What is the challenge of long-tail payments?
Many companies have a good overview of their large, recurring suppliers and control over their dealings with them – they have existing agreements with them and often automated procedures, making processing convenient and cost-effective.
Long-tail payments, on the other hand, are made to occasional suppliers, often without established procedures or agreements. Each new supplier requires manual processing – from credit rating to invoice management.
Also, the EU has put forward a proposal to tighten up requirements for the timely payment of invoices*. If the legislative proposal becomes law, it means that companies will need to have effective processes in place or risk invoices falling due, driving additional costs through late payment interest and late fees.
“Many companies spend unnecessarily large amounts of time dealing with new, small suppliers,” says Erik Hallmén. “They use the same extensive processes for these as they do for their larger, established supplier partnerships, which is both time-consuming and costly. Other companies have no procedures at all, which increases the risk of losing control and breaching laws and regulations.”
The key is to have a clear and simple card policy describing how corporate cards should be used
What is the solution?
“The key is to have a clear and simple card policy describing how corporate cards should be used in the organisation, and to set up a convenient process for expense management,” says Erik Hallmén.

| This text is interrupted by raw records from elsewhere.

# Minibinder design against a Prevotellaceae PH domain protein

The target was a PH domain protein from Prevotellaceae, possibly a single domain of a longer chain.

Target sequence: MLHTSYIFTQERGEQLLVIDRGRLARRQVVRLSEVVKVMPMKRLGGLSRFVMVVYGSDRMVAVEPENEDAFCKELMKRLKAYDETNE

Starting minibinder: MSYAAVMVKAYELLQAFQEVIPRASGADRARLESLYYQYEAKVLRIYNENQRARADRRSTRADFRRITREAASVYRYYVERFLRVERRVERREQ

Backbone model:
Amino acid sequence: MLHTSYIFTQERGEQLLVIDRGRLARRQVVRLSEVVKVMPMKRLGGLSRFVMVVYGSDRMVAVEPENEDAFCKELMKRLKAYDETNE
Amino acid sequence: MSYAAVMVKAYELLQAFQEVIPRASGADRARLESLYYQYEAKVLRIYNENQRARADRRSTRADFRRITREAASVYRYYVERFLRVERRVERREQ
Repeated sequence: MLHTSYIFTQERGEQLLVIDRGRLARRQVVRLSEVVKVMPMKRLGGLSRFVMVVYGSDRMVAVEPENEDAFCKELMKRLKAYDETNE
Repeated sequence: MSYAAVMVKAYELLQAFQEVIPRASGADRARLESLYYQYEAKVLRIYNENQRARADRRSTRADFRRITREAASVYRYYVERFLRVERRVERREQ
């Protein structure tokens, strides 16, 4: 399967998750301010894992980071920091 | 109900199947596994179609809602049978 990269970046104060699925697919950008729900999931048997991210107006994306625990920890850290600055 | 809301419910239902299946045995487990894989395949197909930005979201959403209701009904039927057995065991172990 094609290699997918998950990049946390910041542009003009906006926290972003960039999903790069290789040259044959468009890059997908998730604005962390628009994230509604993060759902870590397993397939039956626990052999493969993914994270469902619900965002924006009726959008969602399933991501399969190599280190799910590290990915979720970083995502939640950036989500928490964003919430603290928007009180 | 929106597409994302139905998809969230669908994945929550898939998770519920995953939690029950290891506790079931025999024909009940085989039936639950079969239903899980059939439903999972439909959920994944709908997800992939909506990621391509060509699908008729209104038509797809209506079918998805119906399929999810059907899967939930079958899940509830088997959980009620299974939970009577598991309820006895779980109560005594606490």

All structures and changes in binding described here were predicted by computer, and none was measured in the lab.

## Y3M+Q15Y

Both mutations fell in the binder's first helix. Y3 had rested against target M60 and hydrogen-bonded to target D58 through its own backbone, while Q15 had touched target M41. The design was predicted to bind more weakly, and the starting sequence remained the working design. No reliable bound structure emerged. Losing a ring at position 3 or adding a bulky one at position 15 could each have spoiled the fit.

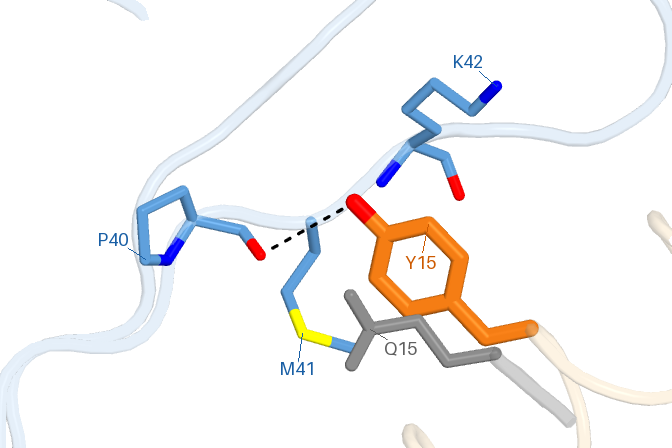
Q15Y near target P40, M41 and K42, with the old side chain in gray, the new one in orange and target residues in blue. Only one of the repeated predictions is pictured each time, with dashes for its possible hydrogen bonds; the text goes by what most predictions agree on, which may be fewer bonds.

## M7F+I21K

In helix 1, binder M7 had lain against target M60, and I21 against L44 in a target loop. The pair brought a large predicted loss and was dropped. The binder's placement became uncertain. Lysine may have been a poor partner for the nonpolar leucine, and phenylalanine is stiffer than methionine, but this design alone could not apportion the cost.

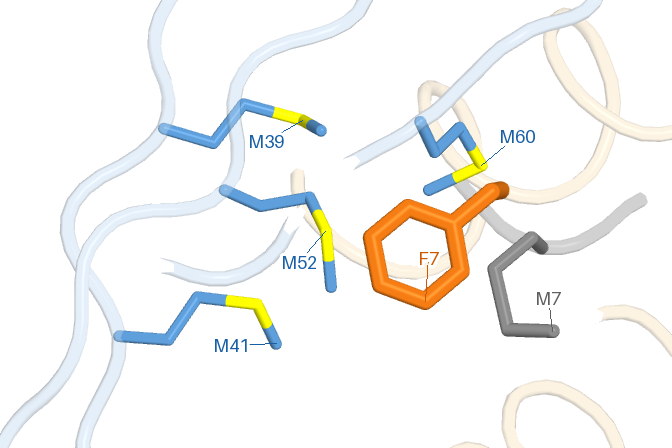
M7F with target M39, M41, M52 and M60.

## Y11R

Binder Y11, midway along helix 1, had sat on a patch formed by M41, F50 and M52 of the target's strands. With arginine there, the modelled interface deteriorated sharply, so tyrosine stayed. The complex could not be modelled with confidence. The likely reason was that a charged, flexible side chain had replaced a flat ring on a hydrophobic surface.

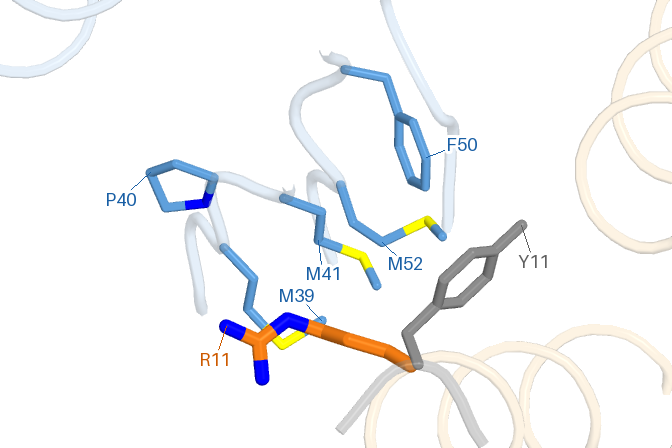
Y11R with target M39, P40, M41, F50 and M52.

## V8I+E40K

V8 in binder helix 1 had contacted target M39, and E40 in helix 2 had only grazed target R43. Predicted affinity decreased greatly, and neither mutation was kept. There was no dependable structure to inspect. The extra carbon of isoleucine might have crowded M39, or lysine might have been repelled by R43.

He continues:
“Also, use virtual corporate cards, customised for all your centralised purchases, for example for recurring software subscriptions. Then there are suppliers who don’t accept card payments and for these, there are solutions enabling you to still pay your invoices using corporate cards.
All these purchases are then gathered in a single invoice, which simplifies administration and control.”
* Read more about European Commissions Late Payment Regulation (pdf)
Did you know that...
it costs an average of EUR 500 for a company to bring in a new supplier and another EUR 200 for annual maintenance of the data in the supplier system?